Осталась дорога к магазинам, по которой, цепляя ногу за ногу, я шёл, намочив в потной ладони рублёвую бумажку. Если была зима, в рукава на длинной резинке мне продевали варежки. Так же, на верёвочке, но уже на шее, висел большой ключ, похожий на отвёртку. Сверху водружалась моя гордость и предмет зависти всего двора, от страшного полуподвального подъезда домоуправления до гаражей в другом его конце. - лётный шлем с меховой подстёжкой, чёрный и блестящий.
Всё было подвешено на верёвочках, всё двигалось, подобно маятнику, возвращаясь от зимы к зиме, от одного дачного сезона к другому.
Пока до лета было далеко, приходилось привыкать к магазинным яблокам.

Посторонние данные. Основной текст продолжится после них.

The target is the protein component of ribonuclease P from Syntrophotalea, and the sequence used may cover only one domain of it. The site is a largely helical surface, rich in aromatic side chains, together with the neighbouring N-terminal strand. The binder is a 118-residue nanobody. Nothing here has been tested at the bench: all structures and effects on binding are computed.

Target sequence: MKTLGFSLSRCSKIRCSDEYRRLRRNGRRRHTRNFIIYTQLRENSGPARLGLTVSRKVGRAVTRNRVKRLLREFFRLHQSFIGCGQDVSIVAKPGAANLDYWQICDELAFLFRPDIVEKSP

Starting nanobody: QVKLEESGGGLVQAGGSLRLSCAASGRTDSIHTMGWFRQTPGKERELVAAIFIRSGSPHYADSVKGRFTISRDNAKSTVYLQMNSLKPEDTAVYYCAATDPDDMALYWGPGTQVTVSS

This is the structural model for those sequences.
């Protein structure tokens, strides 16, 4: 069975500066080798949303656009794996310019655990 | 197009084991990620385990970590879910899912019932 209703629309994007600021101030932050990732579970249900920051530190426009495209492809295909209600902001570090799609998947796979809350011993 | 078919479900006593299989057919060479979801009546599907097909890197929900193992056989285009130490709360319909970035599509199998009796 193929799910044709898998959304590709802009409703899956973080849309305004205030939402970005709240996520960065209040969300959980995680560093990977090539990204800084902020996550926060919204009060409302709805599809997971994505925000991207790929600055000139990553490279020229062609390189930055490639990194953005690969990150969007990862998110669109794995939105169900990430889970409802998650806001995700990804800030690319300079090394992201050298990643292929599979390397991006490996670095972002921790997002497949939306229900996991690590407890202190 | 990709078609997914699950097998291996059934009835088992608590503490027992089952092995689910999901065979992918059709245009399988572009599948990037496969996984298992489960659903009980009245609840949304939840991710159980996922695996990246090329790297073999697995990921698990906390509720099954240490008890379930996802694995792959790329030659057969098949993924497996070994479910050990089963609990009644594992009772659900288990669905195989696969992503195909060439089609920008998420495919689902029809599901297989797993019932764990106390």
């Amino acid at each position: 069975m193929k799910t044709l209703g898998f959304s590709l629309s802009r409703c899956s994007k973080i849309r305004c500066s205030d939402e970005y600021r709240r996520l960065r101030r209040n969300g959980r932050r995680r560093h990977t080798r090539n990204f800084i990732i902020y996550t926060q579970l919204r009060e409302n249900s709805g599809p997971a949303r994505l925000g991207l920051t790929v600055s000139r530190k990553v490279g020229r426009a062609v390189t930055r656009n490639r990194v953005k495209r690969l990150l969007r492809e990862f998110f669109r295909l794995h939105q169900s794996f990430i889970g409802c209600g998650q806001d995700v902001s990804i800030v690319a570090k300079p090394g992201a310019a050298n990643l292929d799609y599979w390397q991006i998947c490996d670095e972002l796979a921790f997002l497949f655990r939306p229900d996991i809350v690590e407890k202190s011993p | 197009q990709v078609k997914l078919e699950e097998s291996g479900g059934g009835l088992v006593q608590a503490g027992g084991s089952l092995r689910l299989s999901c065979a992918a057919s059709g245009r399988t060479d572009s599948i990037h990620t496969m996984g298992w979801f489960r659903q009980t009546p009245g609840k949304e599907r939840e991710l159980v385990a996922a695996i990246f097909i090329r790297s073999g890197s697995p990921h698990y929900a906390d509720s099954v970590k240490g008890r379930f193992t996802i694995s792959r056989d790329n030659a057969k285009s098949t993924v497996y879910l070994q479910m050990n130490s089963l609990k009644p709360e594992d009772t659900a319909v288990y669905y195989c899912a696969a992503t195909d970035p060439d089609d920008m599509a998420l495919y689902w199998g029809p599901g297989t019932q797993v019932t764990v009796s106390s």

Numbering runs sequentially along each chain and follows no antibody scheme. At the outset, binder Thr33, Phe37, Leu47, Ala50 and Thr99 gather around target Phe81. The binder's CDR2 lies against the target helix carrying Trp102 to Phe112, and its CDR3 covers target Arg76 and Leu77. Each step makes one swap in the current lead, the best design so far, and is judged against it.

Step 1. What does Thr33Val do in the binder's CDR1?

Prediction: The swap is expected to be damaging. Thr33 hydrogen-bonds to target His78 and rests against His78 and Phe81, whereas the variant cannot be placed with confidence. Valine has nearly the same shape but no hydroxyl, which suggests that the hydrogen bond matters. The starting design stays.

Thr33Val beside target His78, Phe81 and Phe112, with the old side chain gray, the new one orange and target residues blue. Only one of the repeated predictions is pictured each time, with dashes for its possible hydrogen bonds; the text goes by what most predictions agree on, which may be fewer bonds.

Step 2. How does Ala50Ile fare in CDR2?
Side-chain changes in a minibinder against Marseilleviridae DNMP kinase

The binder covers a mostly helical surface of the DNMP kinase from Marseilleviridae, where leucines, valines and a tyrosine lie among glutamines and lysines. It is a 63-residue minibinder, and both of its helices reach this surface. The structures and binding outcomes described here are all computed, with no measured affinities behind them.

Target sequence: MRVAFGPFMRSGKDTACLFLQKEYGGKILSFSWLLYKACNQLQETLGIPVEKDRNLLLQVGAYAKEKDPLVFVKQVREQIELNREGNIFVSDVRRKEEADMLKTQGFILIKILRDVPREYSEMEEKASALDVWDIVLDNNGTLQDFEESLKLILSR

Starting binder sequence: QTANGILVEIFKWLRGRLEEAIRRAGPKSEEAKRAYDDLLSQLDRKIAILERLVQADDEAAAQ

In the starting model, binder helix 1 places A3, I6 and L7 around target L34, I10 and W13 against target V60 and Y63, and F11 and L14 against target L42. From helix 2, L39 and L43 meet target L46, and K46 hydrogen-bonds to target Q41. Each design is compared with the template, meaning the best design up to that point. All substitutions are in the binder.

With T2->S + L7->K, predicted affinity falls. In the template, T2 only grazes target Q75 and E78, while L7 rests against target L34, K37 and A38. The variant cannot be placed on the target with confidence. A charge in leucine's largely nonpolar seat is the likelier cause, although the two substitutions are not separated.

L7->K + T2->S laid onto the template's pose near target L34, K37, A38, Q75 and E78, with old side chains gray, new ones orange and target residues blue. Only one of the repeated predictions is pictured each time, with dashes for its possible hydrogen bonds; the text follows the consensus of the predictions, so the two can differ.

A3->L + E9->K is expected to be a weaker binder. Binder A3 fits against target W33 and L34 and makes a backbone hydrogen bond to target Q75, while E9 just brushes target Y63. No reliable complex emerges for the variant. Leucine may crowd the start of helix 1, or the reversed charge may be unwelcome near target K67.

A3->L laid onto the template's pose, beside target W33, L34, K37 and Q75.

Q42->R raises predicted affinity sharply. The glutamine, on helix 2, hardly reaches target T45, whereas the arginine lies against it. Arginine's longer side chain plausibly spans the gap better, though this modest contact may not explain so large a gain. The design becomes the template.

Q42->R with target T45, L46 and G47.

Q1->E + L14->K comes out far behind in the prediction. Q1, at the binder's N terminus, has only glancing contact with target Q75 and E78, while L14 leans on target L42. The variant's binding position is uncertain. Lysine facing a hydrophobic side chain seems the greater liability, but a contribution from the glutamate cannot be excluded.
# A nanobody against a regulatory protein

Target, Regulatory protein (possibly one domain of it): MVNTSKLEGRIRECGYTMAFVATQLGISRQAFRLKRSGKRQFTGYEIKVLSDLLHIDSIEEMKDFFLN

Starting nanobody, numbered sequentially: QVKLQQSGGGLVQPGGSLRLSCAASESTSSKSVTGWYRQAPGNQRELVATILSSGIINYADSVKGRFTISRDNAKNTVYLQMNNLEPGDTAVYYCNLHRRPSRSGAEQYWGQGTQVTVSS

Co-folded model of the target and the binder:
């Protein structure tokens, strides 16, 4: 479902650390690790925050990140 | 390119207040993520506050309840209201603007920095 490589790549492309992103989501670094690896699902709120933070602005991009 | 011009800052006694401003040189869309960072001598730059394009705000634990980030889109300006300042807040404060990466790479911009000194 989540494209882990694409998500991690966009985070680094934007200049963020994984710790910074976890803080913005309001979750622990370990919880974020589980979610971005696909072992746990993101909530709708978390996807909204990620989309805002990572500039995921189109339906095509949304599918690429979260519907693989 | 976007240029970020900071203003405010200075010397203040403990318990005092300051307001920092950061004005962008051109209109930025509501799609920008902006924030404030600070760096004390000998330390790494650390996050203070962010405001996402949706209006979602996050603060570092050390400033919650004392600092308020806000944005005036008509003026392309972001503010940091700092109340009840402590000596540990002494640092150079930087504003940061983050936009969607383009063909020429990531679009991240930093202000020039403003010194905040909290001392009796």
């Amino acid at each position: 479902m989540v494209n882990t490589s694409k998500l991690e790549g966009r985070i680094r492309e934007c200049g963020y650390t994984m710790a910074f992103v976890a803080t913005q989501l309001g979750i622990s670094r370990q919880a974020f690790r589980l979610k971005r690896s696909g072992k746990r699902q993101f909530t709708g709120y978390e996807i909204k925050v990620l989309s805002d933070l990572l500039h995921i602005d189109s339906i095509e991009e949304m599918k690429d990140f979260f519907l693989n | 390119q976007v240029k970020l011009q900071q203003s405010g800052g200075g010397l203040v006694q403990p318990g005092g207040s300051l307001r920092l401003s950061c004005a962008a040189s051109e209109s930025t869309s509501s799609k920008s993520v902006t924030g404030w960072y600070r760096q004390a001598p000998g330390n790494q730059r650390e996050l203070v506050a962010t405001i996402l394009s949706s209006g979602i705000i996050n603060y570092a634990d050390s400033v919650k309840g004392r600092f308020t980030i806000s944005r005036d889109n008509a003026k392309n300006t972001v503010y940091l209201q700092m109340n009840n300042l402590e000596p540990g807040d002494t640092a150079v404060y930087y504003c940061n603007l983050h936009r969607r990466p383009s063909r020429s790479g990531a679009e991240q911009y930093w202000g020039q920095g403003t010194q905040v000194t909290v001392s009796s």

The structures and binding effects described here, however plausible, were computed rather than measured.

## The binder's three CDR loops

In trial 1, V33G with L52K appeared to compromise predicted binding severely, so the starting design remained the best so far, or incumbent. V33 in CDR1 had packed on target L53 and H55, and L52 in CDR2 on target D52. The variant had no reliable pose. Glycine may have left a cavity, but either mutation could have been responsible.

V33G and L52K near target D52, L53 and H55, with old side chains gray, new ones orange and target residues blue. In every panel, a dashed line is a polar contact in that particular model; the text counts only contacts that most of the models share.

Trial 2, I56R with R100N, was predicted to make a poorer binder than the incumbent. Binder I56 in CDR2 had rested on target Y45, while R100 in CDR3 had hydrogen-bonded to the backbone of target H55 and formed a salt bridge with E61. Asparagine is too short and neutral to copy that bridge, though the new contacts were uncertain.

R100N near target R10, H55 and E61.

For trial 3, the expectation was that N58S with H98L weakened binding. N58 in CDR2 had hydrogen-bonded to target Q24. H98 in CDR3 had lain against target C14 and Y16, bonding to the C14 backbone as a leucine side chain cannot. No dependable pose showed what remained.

В апреле, чуть только сходил снег, мы отправлялись на дачу - маленький участок с домиком, который грунтовые воды медленно оборачивали вокруг гигантской берёзы. Если бы не эта берёза, то тщедушное строение давно уплыло бы за пределы забора.
Дачные яблоки нарезались дольками и, заполнив собой трёхлитровые банки, перемещались в погреб. К осени погреб заполнялся водой, и я, подросший мальчик в джинсах с изображением автомобильчика на толстой попке - паллиатив настоящего фирменного знака, принимал участие в ужении - яблочной ловле.
Из-за шкафа доставался сачок на длинной палке, в полу открывался люк, за которым, близко к лицу, стояла чёрная подземная вода.
Незадолго до моего совершеннолетия погреб начал самовольно разрастаться и чуть было не поглотил не только очередной яблочный урожай, но и сам крохотный домик в придачу.